What to work on — Give only the number of lines in the following entries where "blue" appears.

Records to process —
▼▼▼

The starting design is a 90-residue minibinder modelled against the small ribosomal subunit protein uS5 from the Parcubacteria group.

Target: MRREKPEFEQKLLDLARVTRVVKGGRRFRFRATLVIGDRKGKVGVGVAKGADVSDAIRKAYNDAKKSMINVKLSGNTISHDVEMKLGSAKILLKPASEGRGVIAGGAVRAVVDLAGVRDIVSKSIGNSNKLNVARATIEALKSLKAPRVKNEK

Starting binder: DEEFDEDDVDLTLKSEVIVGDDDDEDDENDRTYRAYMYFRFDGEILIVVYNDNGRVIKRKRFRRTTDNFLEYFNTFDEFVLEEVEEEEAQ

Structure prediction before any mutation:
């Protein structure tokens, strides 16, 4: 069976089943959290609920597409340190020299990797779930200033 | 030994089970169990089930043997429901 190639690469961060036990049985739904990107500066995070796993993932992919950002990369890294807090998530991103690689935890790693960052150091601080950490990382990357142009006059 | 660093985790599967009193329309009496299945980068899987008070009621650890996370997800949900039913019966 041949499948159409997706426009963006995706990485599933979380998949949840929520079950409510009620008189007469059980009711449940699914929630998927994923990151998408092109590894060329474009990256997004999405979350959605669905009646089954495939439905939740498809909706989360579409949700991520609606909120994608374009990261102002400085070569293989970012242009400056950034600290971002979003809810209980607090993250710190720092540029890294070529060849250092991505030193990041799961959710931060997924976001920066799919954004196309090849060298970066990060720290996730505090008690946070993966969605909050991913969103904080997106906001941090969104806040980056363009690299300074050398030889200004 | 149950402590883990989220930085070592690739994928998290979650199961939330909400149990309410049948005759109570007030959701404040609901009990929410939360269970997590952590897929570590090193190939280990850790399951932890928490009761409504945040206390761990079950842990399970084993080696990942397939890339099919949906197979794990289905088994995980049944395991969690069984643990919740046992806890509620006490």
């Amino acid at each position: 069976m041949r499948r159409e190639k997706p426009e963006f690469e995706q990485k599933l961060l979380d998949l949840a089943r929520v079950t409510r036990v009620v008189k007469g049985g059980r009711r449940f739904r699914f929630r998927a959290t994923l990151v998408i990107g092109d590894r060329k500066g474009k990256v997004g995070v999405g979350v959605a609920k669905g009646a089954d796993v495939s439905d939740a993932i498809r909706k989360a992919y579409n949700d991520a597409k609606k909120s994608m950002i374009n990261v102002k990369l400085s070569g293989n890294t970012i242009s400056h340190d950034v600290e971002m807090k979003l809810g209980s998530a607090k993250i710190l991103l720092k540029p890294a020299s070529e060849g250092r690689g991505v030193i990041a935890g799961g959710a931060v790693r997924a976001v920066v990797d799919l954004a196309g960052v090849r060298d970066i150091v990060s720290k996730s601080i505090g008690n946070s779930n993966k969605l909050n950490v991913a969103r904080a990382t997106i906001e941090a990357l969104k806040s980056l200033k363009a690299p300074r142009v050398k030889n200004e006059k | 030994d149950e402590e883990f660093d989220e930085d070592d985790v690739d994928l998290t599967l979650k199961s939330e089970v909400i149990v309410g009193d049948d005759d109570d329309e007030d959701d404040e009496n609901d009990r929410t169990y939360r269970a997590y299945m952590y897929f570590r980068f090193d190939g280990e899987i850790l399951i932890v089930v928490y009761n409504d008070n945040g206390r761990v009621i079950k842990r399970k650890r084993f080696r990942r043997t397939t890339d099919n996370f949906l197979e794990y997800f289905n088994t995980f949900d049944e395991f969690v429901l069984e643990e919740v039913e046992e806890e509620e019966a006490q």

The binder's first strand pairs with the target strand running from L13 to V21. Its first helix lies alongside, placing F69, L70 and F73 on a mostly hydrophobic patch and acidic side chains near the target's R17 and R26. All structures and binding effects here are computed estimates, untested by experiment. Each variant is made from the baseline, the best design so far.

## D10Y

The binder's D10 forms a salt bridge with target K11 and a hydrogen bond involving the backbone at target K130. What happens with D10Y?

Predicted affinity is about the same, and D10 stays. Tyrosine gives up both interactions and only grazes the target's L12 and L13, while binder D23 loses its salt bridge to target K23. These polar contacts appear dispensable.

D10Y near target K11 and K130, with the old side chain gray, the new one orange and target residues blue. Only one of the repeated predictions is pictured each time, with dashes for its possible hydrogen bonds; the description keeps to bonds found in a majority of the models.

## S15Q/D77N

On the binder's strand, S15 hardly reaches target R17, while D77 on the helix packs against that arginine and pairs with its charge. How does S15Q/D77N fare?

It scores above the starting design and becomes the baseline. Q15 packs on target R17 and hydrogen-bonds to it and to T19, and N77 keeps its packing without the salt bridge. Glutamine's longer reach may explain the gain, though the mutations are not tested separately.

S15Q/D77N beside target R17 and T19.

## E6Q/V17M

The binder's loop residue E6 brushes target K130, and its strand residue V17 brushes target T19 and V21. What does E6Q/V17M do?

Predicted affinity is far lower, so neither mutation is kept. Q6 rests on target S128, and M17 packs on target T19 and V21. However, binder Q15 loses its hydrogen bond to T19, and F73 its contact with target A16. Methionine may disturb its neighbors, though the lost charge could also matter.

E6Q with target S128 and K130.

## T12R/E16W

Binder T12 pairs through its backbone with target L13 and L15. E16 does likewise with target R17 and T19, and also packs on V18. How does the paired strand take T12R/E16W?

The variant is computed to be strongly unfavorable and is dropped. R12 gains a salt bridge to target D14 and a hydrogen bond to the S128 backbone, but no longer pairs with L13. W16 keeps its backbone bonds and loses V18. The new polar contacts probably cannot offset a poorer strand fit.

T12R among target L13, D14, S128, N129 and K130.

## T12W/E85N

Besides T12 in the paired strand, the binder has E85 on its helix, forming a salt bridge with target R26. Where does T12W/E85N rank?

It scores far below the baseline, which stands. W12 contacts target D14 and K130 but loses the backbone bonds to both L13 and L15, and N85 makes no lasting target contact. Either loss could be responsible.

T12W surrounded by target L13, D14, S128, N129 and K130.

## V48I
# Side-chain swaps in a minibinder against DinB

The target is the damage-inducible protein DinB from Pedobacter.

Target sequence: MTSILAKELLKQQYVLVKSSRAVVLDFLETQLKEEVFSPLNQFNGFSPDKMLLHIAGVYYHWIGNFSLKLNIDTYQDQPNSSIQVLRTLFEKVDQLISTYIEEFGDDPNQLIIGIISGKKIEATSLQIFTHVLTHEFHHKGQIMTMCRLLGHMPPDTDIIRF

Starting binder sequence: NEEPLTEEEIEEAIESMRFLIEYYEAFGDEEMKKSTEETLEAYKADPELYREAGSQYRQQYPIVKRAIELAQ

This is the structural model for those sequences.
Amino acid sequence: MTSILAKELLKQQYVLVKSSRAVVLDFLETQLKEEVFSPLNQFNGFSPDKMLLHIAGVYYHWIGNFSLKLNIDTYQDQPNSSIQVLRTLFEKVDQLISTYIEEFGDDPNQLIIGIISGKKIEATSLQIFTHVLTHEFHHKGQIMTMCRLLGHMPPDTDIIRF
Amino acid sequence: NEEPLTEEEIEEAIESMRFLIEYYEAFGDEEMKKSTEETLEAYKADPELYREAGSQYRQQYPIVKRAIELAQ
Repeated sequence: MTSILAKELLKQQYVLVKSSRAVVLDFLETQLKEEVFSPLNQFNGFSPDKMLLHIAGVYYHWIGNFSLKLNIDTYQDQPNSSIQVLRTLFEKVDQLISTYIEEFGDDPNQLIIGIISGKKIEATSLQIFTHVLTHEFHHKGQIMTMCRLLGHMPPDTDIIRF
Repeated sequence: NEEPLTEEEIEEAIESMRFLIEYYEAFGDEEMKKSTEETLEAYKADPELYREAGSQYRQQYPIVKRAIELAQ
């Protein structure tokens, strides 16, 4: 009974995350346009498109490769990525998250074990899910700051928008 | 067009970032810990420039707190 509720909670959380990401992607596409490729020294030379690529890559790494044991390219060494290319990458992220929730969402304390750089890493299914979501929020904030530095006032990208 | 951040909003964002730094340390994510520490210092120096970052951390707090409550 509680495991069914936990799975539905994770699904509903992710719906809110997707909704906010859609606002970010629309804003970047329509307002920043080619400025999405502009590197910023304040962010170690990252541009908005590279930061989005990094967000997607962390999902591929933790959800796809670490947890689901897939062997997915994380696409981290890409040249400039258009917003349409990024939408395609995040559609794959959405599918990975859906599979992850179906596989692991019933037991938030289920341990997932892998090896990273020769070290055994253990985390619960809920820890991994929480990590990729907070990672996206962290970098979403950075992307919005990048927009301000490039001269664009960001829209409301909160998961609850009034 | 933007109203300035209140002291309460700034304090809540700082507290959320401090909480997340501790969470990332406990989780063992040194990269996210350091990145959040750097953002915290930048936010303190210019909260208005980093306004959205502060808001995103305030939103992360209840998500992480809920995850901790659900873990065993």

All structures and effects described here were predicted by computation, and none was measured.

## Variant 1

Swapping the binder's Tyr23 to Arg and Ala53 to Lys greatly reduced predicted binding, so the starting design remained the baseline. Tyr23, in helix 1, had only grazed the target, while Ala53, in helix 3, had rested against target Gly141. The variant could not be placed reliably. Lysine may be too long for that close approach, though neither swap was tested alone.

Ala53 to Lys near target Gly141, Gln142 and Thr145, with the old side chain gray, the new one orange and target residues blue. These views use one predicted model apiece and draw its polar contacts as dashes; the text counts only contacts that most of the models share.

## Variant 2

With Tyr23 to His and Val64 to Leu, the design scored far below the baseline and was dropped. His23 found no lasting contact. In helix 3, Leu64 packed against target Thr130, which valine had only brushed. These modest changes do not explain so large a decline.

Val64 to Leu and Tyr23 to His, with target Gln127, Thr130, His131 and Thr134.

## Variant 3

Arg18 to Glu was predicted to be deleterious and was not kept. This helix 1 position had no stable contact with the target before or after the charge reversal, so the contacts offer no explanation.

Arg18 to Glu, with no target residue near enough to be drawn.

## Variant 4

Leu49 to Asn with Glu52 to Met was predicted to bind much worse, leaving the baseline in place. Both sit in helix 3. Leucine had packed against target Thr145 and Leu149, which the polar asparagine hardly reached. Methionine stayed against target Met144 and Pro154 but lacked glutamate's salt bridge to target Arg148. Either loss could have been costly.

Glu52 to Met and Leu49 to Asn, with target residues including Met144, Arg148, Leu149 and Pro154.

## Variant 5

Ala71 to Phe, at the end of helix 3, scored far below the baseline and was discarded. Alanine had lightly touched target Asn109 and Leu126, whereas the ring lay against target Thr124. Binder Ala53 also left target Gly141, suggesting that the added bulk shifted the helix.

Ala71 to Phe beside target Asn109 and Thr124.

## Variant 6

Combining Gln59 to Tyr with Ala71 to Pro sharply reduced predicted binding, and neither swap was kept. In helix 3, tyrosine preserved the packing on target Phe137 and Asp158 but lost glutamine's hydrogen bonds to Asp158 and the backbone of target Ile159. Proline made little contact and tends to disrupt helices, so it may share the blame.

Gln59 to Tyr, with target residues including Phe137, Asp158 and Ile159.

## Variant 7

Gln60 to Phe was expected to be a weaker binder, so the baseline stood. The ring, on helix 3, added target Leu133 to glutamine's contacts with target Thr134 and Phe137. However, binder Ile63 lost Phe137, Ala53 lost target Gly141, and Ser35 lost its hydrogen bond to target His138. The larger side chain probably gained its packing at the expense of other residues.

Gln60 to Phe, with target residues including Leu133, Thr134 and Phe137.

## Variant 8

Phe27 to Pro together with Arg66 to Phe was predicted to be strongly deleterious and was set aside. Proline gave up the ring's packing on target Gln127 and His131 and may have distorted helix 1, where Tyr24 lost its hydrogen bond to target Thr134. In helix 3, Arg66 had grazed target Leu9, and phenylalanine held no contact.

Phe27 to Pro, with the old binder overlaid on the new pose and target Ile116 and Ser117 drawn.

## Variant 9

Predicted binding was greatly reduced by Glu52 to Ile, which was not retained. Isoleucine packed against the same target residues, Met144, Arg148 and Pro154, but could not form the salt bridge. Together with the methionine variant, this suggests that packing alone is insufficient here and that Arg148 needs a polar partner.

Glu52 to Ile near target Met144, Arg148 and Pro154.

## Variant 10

▲▲▲

Task output — 2